→ MATERIAL TO PROCESS
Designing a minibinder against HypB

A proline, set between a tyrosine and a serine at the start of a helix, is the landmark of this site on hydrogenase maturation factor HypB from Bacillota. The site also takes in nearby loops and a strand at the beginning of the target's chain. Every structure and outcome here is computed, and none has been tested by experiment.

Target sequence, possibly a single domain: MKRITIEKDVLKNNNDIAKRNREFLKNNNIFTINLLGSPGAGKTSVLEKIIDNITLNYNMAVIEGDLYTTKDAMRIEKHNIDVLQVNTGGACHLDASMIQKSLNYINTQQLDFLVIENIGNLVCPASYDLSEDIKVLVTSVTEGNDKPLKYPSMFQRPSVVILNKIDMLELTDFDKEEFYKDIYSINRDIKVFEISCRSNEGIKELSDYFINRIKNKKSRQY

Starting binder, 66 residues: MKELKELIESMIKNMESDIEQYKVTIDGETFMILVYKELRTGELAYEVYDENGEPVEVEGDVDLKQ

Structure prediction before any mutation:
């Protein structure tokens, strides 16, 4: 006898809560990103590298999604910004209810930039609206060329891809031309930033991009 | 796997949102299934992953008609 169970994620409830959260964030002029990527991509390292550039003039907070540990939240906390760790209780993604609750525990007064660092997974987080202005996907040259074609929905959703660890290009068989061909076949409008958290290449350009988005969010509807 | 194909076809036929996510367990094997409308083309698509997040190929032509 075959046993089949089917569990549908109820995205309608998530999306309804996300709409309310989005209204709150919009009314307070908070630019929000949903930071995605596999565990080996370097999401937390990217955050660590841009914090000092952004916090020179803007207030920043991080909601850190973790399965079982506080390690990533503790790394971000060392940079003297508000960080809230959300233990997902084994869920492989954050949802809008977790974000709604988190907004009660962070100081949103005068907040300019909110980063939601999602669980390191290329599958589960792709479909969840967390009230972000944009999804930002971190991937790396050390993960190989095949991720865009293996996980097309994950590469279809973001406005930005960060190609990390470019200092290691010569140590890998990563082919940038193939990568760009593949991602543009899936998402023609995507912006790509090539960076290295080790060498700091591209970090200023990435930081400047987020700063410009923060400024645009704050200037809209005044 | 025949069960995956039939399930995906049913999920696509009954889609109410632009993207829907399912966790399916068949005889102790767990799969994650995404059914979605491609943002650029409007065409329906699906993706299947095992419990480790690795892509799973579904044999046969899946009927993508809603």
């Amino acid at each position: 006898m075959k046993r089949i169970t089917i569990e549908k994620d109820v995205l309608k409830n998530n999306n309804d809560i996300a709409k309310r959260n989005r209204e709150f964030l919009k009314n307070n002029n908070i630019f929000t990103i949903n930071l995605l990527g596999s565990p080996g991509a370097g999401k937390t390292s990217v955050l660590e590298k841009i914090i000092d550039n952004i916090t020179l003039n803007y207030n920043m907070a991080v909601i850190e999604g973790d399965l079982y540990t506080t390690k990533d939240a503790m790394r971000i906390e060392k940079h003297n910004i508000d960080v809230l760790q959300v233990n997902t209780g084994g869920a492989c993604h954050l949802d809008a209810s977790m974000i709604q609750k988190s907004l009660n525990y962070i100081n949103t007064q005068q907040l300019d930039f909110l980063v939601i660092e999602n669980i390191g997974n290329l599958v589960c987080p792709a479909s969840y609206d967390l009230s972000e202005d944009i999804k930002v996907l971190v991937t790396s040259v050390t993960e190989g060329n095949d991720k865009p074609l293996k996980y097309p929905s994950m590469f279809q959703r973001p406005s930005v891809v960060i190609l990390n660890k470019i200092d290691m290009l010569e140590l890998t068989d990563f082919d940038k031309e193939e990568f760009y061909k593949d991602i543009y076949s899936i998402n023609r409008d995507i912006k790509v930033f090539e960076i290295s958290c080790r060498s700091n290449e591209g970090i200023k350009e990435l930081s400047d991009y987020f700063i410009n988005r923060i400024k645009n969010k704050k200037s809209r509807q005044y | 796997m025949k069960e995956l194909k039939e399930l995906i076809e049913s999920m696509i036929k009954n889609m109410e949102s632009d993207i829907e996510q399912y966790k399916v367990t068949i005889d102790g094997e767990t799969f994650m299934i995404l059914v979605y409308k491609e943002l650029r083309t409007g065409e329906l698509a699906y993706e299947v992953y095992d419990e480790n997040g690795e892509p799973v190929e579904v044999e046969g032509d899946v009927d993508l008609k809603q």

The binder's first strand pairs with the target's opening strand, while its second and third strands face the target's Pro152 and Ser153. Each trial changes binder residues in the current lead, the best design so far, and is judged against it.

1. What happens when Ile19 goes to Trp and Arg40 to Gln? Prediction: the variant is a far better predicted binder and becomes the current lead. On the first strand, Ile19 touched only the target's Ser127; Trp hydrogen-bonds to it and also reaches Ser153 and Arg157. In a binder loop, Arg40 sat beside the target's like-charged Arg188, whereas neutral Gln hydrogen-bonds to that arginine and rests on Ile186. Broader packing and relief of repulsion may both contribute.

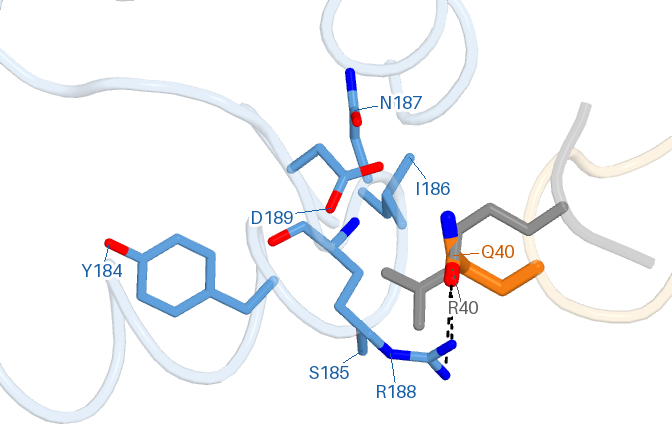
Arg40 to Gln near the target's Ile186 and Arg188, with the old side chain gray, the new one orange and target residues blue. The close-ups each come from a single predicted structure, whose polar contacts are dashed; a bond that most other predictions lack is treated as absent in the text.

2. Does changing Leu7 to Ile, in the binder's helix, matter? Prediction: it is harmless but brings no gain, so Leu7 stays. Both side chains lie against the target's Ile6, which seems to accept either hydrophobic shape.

→ EXERCISE DETAILS
The whole listing should be retyped word for word; none of its pictures belong in the copy.

→ RESPONSE FOR THIS EXERCISE
Designing a minibinder against HypB

A proline, set between a tyrosine and a serine at the start of a helix, is the landmark of this site on hydrogenase maturation factor HypB from Bacillota. The site also takes in nearby loops and a strand at the beginning of the target's chain. Every structure and outcome here is computed, and none has been tested by experiment.

Target sequence, possibly a single domain: MKRITIEKDVLKNNNDIAKRNREFLKNNNIFTINLLGSPGAGKTSVLEKIIDNITLNYNMAVIEGDLYTTKDAMRIEKHNIDVLQVNTGGACHLDASMIQKSLNYINTQQLDFLVIENIGNLVCPASYDLSEDIKVLVTSVTEGNDKPLKYPSMFQRPSVVILNKIDMLELTDFDKEEFYKDIYSINRDIKVFEISCRSNEGIKELSDYFINRIKNKKSRQY

Starting binder, 66 residues: MKELKELIESMIKNMESDIEQYKVTIDGETFMILVYKELRTGELAYEVYDENGEPVEVEGDVDLKQ

Structure prediction before any mutation:
């Protein structure tokens, strides 16, 4: 006898809560990103590298999604910004209810930039609206060329891809031309930033991009 | 796997949102299934992953008609 169970994620409830959260964030002029990527991509390292550039003039907070540990939240906390760790209780993604609750525990007064660092997974987080202005996907040259074609929905959703660890290009068989061909076949409008958290290449350009988005969010509807 | 194909076809036929996510367990094997409308083309698509997040190929032509 075959046993089949089917569990549908109820995205309608998530999306309804996300709409309310989005209204709150919009009314307070908070630019929000949903930071995605596999565990080996370097999401937390990217955050660590841009914090000092952004916090020179803007207030920043991080909601850190973790399965079982506080390690990533503790790394971000060392940079003297508000960080809230959300233990997902084994869920492989954050949802809008977790974000709604988190907004009660962070100081949103005068907040300019909110980063939601999602669980390191290329599958589960792709479909969840967390009230972000944009999804930002971190991937790396050390993960190989095949991720865009293996996980097309994950590469279809973001406005930005960060190609990390470019200092290691010569140590890998990563082919940038193939990568760009593949991602543009899936998402023609995507912006790509090539960076290295080790060498700091591209970090200023990435930081400047987020700063410009923060400024645009704050200037809209005044 | 025949069960995956039939399930995906049913999920696509009954889609109410632009993207829907399912966790399916068949005889102790767990799969994650995404059914979605491609943002650029409007065409329906699906993706299947095992419990480790690795892509799973579904044999046969899946009927993508809603």
């Amino acid at each position: 006898m075959k046993r089949i169970t089917i569990e549908k994620d109820v995205l309608k409830n998530n999306n309804d809560i996300a709409k309310r959260n989005r209204e709150f964030l919009k009314n307070n002029n908070i630019f929000t990103i949903n930071l995605l990527g596999s565990p080996g991509a370097g999401k937390t390292s990217v955050l660590e590298k841009i914090i000092d550039n952004i916090t020179l003039n803007y207030n920043m907070a991080v909601i850190e999604g973790d399965l079982y540990t506080t390690k990533d939240a503790m790394r971000i906390e060392k940079h003297n910004i508000d960080v809230l760790q959300v233990n997902t209780g084994g869920a492989c993604h954050l949802d809008a209810s977790m974000i709604q609750k988190s907004l009660n525990y962070i100081n949103t007064q005068q907040l300019d930039f909110l980063v939601i660092e999602n669980i390191g997974n290329l599958v589960c987080p792709a479909s969840y609206d967390l009230s972000e202005d944009i999804k930002v996907l971190v991937t790396s040259v050390t993960e190989g060329n095949d991720k865009p074609l293996k996980y097309p929905s994950m590469f279809q959703r973001p406005s930005v891809v960060i190609l990390n660890k470019i200092d290691m290009l010569e140590l890998t068989d990563f082919d940038k031309e193939e990568f760009y061909k593949d991602i543009y076949s899936i998402n023609r409008d995507i912006k790509v930033f090539e960076i290295s958290c080790r060498s700091n290449e591209g970090i200023k350009e990435l930081s400047d991009y987020f700063i410009n988005r923060i400024k645009n969010k704050k200037s809209r509807q005044y | 796997m025949k069960e995956l194909k039939e399930l995906i076809e049913s999920m696509i036929k009954n889609m109410e949102s632009d993207i829907e996510q399912y966790k399916v367990t068949i005889d102790g094997e767990t799969f994650m299934i995404l059914v979605y409308k491609e943002l650029r083309t409007g065409e329906l698509a699906y993706e299947v992953y095992d419990e480790n997040g690795e892509p799973v190929e579904v044999e046969g032509d899946v009927d993508l008609k809603q």

The binder's first strand pairs with the target's opening strand, while its second and third strands face the target's Pro152 and Ser153. Each trial changes binder residues in the current lead, the best design so far, and is judged against it.

1. What happens when Ile19 goes to Trp and Arg40 to Gln? Prediction: the variant is a far better predicted binder and becomes the current lead. On the first strand, Ile19 touched only the target's Ser127; Trp hydrogen-bonds to it and also reaches Ser153 and Arg157. In a binder loop, Arg40 sat beside the target's like-charged Arg188, whereas neutral Gln hydrogen-bonds to that arginine and rests on Ile186. Broader packing and relief of repulsion may both contribute.

Arg40 to Gln near the target's Ile186 and Arg188, with the old side chain gray, the new one orange and target residues blue. The close-ups each come from a single predicted structure, whose polar contacts are dashed; a bond that most other predictions lack is treated as absent in the text.

2. Does changing Leu7 to Ile, in the binder's helix, matter? Prediction: it is harmless but brings no gain, so Leu7 stays. Both side chains lie against the target's Ile6, which seems to accept either hydrophobic shape.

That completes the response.